Dataset creators Ibrahim Khebour, Richard Brutti, Indrani Dey, Rachel Dickler, Kelsey Sikes,1 Kenneth Lai,2 Mariah Bradford,1 Brittany Cates,1 Paige Hansen,1 Changsoo Jung,1 Brett Wisniewski,1 Corbyn Terpstra,1 Leanne Hirshfield,4 Sadhana Puntambekar,3 Nathaniel Blanchard,1 James Pustejovsky,2 Nikhil Krishnaswamy1

Language English

License CC 4.0

Repository name Zenodo

Publication date 2023-09-27

4 Reuse Potential

This data was originally gathered to study multimodal indicators of CPS, but its rich multichannel nature also lends itself well to other lines of research. Researchers in education and learning sciences can use it to develop activities to support collaborative interaction and learning. Researchers in linguistics and psychology can use it to study interactive behavior and communication, including modeling the evolution of group common ground over time, a la Clark and Carlson (), and for natural language processing tasks such as assessing speech recognition fidelity (e.g., , which compared the effects of different segmentation methods). The rich multimodality will be of use to researchers in AI. For example, the Kinect data can be used to develop and train gesture recognition algorithms (e.g., ) or object and action detectors. The different modalities can serve as signals to an interactive AI agent that assists facilitators and scale up collaborative group activities by interpreting key multimodal aspects of collaborative group interaction in context (cf. ). The dataset will continue to be updated at the public repository as additional annotations are performed, including of object positions, actions taken with the different objects, and of the common ground constructed between participants as the task unfolds.

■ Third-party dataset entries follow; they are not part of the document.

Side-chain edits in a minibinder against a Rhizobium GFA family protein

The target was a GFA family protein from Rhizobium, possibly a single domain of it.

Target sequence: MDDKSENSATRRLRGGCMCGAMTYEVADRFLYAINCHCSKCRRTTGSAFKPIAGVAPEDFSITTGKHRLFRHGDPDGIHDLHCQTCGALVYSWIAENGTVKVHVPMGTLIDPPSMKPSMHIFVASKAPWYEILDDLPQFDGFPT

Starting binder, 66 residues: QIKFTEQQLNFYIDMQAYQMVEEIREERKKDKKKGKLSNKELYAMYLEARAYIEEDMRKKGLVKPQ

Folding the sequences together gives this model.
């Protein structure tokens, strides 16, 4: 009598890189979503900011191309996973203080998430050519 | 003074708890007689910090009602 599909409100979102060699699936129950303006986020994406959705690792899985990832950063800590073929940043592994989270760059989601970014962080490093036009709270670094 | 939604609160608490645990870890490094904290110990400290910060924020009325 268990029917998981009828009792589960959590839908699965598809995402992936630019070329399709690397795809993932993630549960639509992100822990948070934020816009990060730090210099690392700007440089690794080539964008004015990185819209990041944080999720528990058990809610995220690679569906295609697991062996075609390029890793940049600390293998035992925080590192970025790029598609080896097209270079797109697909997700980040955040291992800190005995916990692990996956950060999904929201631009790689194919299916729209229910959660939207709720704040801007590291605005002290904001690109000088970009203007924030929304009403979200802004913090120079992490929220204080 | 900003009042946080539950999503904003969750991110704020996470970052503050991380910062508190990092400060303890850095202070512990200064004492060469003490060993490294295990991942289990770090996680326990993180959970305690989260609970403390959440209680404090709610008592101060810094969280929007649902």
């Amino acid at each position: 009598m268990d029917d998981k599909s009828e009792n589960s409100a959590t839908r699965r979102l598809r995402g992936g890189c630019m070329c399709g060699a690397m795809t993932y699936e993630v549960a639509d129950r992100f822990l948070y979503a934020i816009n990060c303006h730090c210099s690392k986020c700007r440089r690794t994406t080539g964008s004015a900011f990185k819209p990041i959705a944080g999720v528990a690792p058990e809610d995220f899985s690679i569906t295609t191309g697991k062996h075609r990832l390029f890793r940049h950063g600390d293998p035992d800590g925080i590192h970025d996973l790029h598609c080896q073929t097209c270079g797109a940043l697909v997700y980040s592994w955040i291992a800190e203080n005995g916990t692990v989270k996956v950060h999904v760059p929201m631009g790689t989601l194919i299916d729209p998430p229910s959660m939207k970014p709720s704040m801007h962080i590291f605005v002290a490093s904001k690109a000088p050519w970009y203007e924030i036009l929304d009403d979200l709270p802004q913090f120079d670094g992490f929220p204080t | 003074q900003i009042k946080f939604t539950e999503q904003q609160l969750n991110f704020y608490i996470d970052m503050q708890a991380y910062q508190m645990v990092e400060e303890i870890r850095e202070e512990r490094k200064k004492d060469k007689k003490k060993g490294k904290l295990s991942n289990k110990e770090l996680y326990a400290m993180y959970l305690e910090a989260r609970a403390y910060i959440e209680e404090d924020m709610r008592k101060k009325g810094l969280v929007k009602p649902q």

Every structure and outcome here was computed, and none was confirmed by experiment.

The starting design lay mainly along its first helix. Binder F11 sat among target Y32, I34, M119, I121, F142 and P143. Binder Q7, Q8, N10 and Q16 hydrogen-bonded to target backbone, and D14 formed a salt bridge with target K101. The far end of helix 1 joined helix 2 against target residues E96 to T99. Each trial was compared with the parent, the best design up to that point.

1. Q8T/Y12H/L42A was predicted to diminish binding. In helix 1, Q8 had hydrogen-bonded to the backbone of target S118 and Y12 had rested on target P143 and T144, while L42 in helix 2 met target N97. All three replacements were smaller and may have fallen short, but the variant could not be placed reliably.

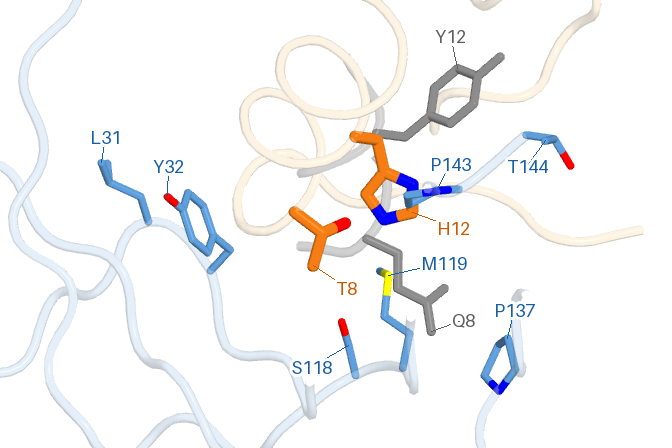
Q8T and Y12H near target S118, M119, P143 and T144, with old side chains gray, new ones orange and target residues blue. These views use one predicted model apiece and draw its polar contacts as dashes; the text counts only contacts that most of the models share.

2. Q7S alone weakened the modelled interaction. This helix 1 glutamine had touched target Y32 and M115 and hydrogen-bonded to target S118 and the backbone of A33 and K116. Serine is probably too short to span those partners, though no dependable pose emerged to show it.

Potential limitations or issues with reuse may include: while using the Azure (skeleton) data, the body IDs in some frames do not align with participant IDs, as the Microsoft tracker assigns a new body ID if it loses and regains a participant. The prosodic features, although useful in a number of applications, could introduce noise if during a single segmented utterance, more than one voice is actually talking at the same time.

Updates will be noted at the dataset link. The data is freely available for research purposes, as indicated in the consent form (also available at the dataset link).